The recognition of planting new timber is an issue—at the least partly—of Crowther’s personal making. In 2019, his lab at ETH Zurich discovered that the Earth had room for an extra 1.2 trillion timber, which, the lab’s analysis prompt, might suck down as a lot as two-thirds of the carbon that people have traditionally emitted into the ambiance. “This highlights international tree restoration as our only local weather change answer up to now,” the research stated. Crowther subsequently gave dozens of interviews to that impact.

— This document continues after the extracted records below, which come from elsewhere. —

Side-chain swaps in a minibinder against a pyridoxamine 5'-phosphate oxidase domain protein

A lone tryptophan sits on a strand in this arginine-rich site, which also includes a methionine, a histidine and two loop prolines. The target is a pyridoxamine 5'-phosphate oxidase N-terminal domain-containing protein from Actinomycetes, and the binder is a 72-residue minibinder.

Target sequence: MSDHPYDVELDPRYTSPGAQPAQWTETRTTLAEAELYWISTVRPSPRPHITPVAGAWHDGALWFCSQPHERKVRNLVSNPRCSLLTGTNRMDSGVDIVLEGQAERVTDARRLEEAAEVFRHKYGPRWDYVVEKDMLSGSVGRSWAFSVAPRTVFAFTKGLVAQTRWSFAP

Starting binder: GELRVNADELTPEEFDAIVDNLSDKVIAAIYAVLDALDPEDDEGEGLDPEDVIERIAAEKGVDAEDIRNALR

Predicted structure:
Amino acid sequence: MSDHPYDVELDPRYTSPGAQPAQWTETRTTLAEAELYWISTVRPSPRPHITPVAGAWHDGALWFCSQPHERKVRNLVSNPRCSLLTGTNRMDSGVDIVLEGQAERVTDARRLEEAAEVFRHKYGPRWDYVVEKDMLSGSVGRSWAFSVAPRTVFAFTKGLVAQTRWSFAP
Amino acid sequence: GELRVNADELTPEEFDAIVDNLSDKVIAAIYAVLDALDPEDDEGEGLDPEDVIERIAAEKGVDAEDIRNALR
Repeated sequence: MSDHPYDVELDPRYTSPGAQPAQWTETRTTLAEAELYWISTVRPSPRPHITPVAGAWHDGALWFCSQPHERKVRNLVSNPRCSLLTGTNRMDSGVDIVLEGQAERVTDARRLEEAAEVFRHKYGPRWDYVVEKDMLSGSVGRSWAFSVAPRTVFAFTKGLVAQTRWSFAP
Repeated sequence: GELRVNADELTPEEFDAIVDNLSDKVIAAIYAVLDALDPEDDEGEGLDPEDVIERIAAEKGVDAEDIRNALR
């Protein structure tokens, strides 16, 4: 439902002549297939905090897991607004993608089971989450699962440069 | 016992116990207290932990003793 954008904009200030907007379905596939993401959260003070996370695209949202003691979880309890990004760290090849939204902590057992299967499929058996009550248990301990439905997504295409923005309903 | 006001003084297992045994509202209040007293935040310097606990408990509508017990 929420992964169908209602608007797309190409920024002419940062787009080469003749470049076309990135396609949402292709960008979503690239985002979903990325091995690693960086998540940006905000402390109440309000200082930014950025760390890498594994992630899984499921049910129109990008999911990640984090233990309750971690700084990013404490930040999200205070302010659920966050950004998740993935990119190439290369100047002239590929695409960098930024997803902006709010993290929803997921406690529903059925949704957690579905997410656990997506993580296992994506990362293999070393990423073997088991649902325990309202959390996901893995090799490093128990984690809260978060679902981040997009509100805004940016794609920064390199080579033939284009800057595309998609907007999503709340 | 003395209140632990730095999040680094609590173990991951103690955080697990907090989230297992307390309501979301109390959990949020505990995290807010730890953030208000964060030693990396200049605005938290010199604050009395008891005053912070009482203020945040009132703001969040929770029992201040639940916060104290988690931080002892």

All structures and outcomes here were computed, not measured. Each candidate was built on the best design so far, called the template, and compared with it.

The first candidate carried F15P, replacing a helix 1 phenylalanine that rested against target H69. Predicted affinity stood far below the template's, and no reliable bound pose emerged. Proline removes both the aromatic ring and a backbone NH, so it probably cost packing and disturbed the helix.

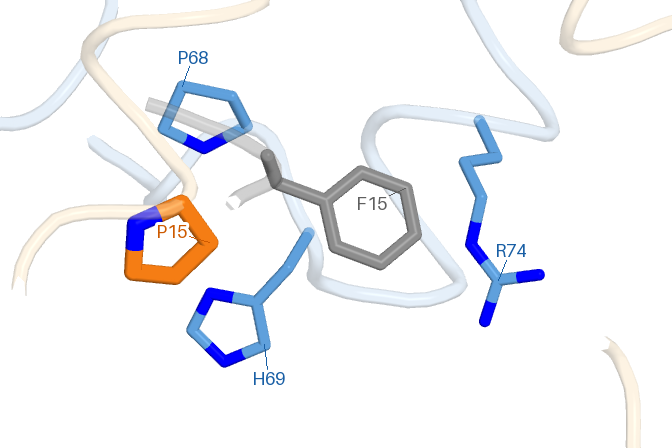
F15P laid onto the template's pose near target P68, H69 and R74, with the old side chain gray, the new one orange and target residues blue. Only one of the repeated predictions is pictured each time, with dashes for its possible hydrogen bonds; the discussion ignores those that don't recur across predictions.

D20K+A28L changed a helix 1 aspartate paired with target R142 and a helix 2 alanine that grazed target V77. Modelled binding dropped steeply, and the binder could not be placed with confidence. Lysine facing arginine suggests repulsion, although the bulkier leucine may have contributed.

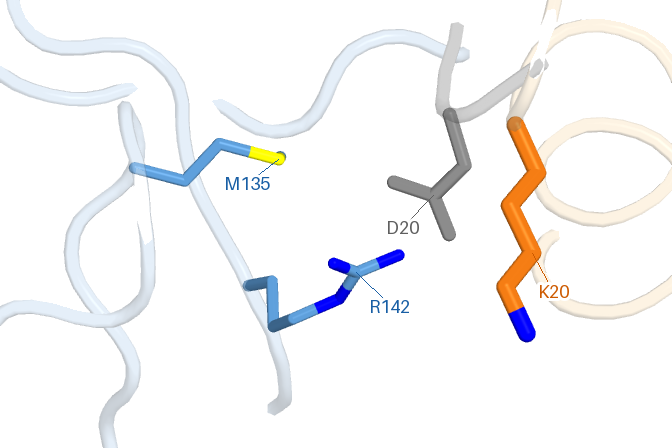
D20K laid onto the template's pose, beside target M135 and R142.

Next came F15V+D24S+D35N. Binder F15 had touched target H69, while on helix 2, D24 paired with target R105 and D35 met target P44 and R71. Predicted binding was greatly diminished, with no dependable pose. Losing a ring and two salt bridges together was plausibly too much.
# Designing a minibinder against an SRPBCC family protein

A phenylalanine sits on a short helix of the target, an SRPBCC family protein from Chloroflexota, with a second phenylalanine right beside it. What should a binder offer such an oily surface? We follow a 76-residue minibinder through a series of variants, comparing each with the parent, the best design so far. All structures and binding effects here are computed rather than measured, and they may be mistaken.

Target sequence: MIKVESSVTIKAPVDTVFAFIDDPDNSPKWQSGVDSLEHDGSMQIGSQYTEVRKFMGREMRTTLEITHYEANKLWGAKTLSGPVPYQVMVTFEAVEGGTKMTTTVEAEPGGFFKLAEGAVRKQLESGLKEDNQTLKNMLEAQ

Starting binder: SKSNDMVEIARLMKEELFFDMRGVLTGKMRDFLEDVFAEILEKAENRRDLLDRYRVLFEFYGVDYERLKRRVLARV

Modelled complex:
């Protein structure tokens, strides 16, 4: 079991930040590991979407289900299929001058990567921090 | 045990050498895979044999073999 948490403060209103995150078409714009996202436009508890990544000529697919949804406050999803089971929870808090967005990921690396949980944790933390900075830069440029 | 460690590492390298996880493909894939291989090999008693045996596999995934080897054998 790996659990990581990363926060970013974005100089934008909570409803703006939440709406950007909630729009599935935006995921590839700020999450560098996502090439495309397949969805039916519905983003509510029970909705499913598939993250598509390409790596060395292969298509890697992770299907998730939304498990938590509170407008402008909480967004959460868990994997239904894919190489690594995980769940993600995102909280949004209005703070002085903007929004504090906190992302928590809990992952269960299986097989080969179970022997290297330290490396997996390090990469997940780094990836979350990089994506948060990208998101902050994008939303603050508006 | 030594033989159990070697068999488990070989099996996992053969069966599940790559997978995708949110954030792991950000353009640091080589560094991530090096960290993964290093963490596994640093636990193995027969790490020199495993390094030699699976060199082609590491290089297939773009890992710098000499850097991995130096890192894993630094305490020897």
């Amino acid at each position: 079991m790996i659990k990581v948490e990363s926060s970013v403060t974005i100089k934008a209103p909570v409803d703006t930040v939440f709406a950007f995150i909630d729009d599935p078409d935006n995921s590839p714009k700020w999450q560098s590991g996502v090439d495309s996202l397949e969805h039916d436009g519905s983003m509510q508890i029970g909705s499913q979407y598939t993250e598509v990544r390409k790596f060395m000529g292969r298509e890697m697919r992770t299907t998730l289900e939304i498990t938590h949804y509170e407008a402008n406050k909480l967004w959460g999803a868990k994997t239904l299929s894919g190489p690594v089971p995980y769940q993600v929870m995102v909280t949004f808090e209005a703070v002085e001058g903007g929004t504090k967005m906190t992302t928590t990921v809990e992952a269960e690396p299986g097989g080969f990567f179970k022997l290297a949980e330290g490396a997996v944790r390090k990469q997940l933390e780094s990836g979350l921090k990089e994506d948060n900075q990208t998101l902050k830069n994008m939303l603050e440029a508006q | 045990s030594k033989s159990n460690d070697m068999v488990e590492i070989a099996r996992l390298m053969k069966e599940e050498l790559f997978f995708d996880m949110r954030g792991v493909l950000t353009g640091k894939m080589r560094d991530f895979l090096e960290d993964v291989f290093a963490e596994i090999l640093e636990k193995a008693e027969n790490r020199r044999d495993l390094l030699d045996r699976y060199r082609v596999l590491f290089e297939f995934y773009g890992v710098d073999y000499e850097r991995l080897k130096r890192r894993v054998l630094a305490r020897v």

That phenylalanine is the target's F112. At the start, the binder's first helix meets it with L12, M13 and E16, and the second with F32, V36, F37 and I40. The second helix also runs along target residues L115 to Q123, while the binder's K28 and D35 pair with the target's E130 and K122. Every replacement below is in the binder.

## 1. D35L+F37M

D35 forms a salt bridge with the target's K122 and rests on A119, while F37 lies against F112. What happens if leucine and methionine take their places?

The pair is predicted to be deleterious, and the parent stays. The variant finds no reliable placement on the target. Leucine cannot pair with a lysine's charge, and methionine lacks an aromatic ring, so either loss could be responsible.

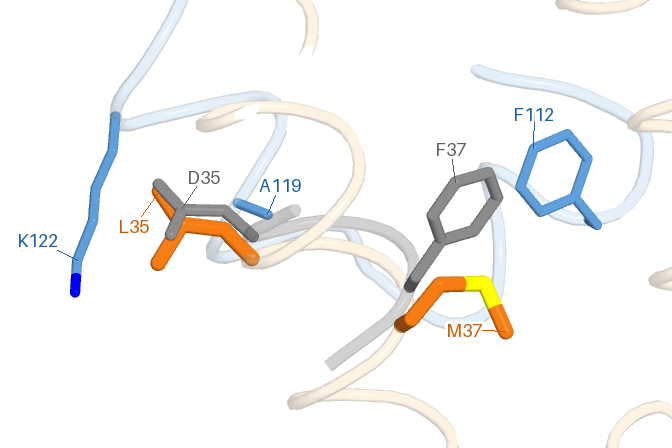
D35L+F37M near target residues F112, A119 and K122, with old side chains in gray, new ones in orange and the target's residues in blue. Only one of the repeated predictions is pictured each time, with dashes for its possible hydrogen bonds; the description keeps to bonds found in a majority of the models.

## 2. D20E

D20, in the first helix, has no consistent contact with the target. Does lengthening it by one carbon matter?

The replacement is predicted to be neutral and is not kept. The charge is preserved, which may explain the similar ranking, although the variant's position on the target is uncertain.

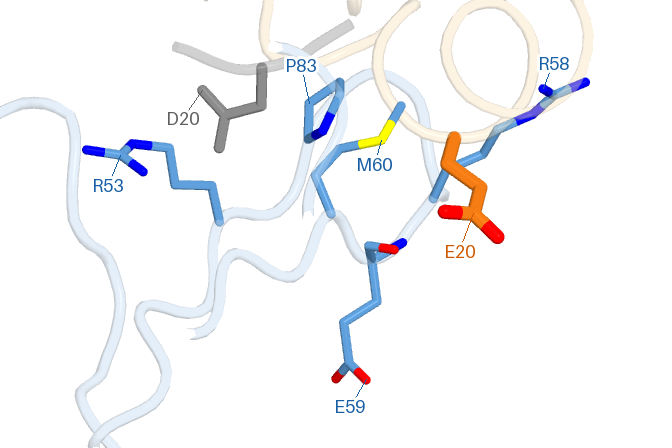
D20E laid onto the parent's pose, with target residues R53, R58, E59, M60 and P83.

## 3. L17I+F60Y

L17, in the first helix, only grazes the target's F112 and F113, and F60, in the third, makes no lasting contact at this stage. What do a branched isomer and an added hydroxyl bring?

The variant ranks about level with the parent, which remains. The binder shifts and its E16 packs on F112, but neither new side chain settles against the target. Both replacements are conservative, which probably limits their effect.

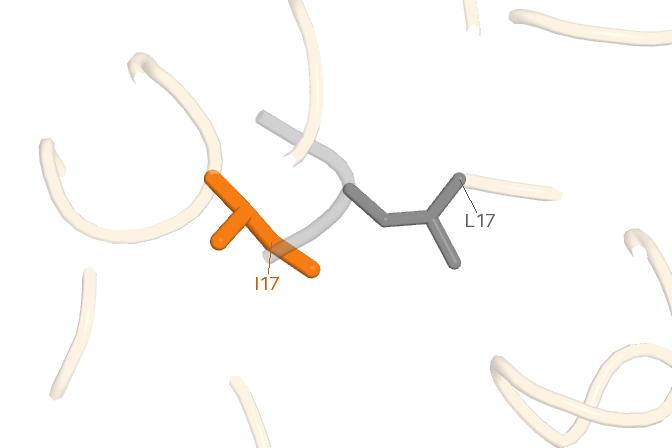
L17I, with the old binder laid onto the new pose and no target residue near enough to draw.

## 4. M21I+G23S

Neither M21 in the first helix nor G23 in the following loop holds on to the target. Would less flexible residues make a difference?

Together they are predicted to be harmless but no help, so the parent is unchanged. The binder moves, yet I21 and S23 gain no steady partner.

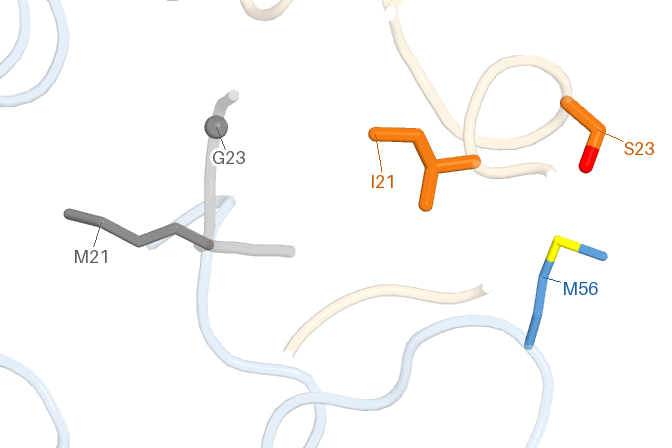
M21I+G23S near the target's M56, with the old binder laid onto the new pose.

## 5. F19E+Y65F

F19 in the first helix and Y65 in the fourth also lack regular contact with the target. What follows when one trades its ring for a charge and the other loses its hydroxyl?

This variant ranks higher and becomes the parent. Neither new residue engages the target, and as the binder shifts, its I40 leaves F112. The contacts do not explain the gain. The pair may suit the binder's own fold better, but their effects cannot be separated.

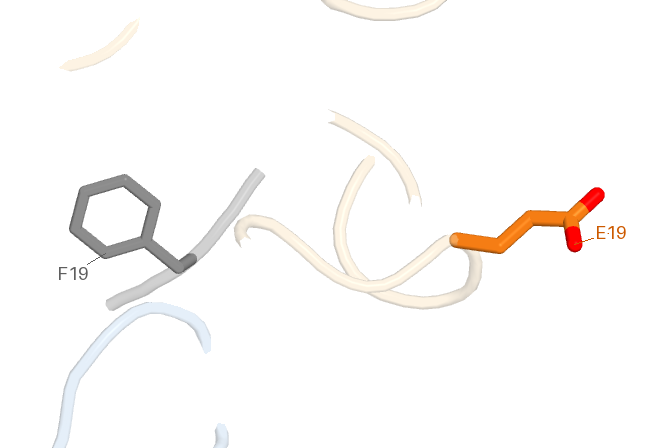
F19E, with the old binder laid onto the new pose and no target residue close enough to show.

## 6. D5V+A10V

This seemingly simple local weather answer sparked a tree-planting craze by firms and leaders desirous to burnish their inexperienced credentials with out really reducing their emissions, from Shell to Donald Trump. It additionally provoked a squall of criticism from scientists, who argued that the Crowther research had vastly overestimated the land appropriate for forest restoration and the quantity of carbon it might draw down. (The research authors later corrected the paper to say tree restoration was solely “one of the crucial efficient” options, and will suck down at most one-third of the atmospheric carbon, with massive uncertainties.)
Crowther, who says his message was misinterpreted, put out a extra nuanced paper final month, which exhibits that preserving current forests can have a higher local weather affect than planting timber. He then introduced the outcomes to COP28 to “kill greenwashing” of the sort that his earlier research appeared to encourage—that’s, utilizing unreliable proof on the advantages of planting timber as an excuse to maintain on emitting carbon.
“Killing greenwashing doesn’t imply cease investing in nature,” he says. “It means doing it proper. It means distributing wealth to the Indigenous populations and farmers and communities who’re residing with biodiversity.”